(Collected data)
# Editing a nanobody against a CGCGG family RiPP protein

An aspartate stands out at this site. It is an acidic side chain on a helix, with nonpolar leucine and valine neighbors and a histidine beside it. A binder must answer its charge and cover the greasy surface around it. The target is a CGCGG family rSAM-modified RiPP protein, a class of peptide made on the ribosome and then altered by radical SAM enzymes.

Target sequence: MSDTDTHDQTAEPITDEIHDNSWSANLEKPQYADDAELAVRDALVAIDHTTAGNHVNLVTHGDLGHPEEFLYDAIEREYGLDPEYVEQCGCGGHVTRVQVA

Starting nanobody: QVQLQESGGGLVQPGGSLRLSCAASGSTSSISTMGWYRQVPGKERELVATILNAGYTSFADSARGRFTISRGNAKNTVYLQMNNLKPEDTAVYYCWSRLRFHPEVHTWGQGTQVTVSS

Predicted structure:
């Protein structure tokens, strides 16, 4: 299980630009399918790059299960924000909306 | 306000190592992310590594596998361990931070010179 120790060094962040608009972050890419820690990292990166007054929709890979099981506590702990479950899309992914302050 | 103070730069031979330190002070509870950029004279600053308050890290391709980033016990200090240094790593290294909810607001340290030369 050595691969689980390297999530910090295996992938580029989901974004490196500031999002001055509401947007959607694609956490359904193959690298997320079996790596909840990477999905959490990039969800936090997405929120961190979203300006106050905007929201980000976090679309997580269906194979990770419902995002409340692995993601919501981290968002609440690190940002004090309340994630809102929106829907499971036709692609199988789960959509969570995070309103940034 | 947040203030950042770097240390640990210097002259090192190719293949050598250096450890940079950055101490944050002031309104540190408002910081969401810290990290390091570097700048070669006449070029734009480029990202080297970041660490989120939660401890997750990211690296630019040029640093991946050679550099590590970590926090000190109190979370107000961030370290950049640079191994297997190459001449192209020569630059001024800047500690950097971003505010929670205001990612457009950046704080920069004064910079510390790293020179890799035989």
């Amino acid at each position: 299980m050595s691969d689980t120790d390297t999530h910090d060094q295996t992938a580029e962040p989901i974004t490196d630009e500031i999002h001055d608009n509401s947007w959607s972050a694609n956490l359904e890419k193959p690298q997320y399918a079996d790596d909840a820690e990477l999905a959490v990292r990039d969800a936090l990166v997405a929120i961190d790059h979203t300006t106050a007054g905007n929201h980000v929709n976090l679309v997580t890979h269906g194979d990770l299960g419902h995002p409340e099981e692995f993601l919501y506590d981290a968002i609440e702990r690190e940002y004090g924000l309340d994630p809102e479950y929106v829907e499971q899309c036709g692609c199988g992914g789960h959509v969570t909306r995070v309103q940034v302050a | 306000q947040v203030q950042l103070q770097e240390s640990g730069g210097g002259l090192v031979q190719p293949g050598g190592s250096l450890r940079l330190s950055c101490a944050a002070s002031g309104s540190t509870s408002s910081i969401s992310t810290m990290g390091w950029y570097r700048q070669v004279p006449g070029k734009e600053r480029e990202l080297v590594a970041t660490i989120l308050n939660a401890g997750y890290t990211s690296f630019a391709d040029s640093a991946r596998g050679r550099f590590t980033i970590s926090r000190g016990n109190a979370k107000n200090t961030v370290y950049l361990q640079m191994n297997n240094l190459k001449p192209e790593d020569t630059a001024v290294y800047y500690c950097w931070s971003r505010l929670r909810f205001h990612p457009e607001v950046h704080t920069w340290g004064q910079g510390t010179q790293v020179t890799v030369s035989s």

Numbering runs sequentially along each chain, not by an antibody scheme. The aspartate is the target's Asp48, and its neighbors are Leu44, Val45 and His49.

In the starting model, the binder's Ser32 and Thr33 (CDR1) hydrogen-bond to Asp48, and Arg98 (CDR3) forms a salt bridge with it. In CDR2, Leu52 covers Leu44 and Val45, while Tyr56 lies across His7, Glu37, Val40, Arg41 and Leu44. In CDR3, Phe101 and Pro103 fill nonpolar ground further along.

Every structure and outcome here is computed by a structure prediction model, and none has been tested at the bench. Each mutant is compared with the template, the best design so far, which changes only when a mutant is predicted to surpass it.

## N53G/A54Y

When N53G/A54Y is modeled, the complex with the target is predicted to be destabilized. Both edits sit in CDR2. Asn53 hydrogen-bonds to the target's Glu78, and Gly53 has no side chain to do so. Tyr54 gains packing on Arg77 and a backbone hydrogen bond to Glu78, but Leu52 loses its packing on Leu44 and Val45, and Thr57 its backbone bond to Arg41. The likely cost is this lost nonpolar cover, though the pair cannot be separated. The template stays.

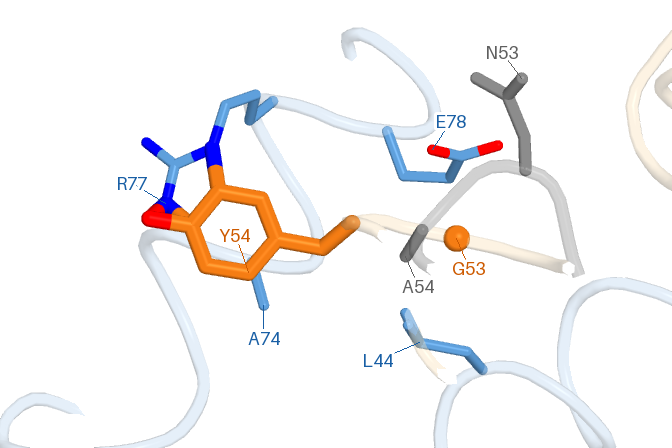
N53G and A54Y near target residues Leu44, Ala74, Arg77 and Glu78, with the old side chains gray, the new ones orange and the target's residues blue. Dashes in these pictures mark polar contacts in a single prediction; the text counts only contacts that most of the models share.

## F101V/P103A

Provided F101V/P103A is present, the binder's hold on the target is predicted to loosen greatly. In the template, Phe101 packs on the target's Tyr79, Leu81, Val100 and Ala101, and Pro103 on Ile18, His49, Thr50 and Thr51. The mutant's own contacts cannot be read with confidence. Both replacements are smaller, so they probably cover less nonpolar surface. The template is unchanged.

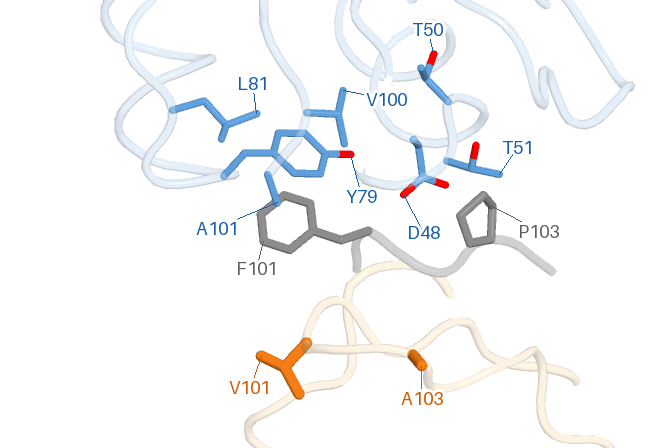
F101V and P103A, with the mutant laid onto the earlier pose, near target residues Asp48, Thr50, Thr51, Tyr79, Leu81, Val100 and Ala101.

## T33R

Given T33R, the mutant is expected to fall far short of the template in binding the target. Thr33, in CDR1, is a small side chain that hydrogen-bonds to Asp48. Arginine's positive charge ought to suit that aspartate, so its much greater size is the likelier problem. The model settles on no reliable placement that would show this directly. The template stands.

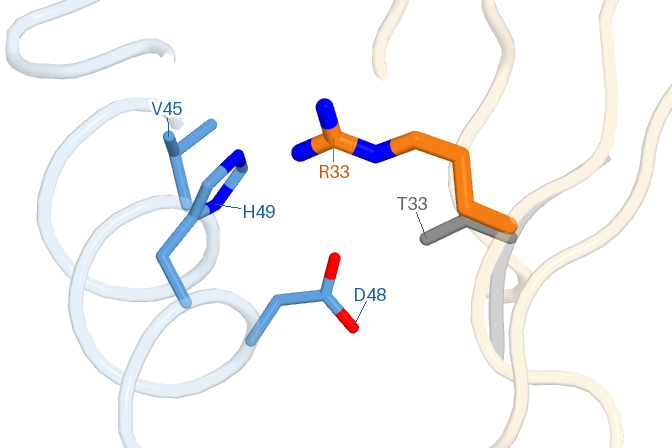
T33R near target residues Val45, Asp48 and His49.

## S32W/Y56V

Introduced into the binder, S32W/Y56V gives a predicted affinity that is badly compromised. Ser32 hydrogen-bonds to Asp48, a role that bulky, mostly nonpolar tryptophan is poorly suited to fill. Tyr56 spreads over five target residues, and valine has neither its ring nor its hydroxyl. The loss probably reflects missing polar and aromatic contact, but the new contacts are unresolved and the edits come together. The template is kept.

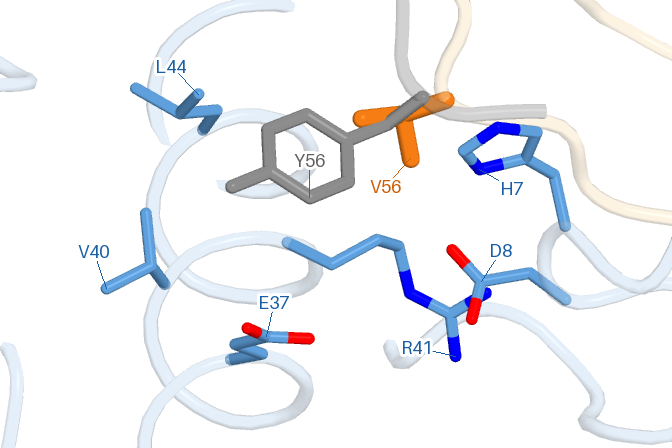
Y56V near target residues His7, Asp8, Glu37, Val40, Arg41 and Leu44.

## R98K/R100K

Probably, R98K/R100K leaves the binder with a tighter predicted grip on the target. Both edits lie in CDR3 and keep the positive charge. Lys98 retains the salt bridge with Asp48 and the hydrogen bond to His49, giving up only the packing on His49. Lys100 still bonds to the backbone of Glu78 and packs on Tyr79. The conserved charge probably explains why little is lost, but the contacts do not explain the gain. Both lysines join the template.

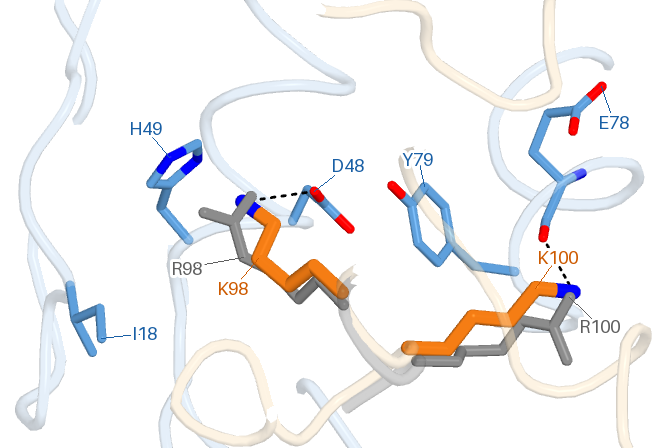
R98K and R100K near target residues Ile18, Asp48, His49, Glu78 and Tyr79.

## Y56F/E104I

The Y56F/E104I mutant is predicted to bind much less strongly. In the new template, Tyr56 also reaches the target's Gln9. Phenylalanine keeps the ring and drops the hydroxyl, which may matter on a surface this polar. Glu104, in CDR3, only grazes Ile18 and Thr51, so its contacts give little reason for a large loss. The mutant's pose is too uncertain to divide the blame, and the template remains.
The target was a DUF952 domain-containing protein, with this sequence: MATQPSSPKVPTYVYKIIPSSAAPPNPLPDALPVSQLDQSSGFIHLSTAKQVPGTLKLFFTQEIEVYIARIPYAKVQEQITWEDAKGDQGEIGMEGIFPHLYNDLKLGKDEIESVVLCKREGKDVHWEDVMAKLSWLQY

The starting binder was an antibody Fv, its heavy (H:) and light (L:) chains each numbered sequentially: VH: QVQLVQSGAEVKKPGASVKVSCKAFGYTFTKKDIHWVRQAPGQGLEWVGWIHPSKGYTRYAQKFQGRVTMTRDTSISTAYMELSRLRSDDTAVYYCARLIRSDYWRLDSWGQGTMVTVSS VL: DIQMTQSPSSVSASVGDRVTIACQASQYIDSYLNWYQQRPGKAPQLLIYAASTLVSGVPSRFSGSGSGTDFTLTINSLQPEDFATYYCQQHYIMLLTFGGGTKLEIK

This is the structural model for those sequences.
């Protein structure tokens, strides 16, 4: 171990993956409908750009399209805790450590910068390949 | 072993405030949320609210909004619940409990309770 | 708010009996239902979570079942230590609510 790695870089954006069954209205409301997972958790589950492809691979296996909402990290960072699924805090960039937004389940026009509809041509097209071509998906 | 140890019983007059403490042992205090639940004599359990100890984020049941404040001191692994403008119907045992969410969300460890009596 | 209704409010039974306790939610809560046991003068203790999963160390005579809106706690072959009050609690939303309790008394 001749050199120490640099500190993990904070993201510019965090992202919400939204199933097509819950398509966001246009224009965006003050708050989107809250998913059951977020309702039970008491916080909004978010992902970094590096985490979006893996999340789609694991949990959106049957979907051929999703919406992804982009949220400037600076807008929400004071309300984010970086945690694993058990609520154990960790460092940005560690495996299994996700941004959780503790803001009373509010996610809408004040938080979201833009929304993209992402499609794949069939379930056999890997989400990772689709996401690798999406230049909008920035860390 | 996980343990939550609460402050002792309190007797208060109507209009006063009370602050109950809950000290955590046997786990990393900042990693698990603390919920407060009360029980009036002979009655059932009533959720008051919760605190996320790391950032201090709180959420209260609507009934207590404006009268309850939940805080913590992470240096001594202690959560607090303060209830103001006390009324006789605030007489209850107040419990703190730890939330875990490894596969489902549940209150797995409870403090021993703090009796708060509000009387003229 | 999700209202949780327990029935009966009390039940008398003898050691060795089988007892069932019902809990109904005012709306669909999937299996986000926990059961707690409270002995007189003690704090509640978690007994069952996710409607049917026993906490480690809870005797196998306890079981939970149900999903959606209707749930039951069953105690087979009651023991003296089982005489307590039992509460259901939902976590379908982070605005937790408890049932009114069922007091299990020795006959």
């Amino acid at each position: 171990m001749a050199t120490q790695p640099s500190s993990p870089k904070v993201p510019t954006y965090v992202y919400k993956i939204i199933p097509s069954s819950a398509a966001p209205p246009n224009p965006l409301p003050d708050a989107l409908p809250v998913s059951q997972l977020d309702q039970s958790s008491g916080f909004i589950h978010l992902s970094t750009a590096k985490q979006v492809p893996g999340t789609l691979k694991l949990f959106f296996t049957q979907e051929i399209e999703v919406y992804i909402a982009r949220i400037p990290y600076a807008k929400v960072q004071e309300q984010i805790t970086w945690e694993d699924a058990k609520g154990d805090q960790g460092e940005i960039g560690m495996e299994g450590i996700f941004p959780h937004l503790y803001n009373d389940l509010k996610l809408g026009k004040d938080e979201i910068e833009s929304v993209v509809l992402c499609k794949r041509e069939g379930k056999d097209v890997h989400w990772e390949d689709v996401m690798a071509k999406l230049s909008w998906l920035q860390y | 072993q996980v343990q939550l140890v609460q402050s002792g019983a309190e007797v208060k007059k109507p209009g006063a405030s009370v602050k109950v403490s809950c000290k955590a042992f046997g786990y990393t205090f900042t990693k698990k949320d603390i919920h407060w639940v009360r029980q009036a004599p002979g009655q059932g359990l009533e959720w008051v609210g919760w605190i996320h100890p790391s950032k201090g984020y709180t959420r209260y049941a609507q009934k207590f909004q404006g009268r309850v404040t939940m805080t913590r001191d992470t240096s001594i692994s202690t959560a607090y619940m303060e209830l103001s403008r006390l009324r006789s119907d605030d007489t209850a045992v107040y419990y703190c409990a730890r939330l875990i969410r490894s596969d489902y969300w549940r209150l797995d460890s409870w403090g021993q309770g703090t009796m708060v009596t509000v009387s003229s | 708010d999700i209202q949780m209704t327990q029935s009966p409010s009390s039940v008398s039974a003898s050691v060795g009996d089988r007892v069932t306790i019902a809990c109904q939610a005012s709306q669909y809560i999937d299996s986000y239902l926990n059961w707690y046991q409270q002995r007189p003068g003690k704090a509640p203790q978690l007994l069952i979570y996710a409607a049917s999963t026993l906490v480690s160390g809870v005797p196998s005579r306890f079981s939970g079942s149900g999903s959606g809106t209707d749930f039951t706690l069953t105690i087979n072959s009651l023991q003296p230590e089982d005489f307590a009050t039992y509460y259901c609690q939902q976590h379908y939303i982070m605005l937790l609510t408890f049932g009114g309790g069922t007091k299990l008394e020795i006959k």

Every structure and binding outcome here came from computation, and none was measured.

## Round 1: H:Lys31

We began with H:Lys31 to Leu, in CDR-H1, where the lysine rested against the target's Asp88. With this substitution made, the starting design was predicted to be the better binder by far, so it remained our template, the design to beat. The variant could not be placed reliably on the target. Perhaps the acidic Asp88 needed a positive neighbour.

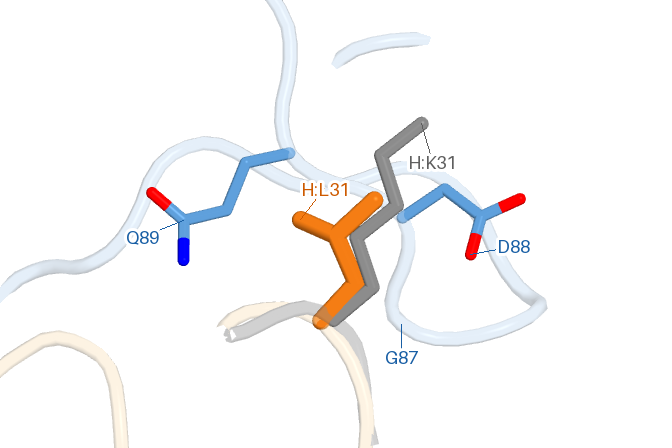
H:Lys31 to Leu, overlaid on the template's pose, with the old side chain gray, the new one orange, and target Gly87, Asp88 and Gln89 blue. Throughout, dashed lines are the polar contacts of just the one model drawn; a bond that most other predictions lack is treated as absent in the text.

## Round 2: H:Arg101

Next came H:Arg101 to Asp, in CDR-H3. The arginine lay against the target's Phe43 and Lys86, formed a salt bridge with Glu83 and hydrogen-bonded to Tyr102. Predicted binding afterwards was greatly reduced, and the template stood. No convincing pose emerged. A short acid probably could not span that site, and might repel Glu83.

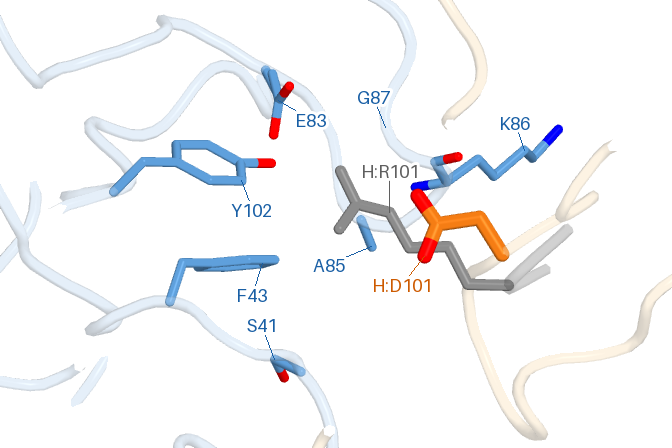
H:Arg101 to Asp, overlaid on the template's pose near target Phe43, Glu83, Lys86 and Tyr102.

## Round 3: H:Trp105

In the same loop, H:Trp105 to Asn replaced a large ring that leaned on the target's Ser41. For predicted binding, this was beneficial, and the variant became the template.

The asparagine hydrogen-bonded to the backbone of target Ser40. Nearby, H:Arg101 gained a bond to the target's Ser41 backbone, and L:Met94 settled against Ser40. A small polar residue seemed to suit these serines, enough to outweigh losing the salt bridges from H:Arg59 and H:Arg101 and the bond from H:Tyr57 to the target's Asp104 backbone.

• What is needed
All that is wanted is an exact copy of the lines above from the one with "The starting binder" through the one with "This is the", with both ends included.

• Answer to the exercise
The starting binder was an antibody Fv, its heavy (H:) and light (L:) chains each numbered sequentially: VH: QVQLVQSGAEVKKPGASVKVSCKAFGYTFTKKDIHWVRQAPGQGLEWVGWIHPSKGYTRYAQKFQGRVTMTRDTSISTAYMELSRLRSDDTAVYYCARLIRSDYWRLDSWGQGTMVTVSS VL: DIQMTQSPSSVSASVGDRVTIACQASQYIDSYLNWYQQRPGKAPQLLIYAASTLVSGVPSRFSGSGSGTDFTLTINSLQPEDFATYYCQQHYIMLLTFGGGTKLEIK

This is the structural model for those sequences.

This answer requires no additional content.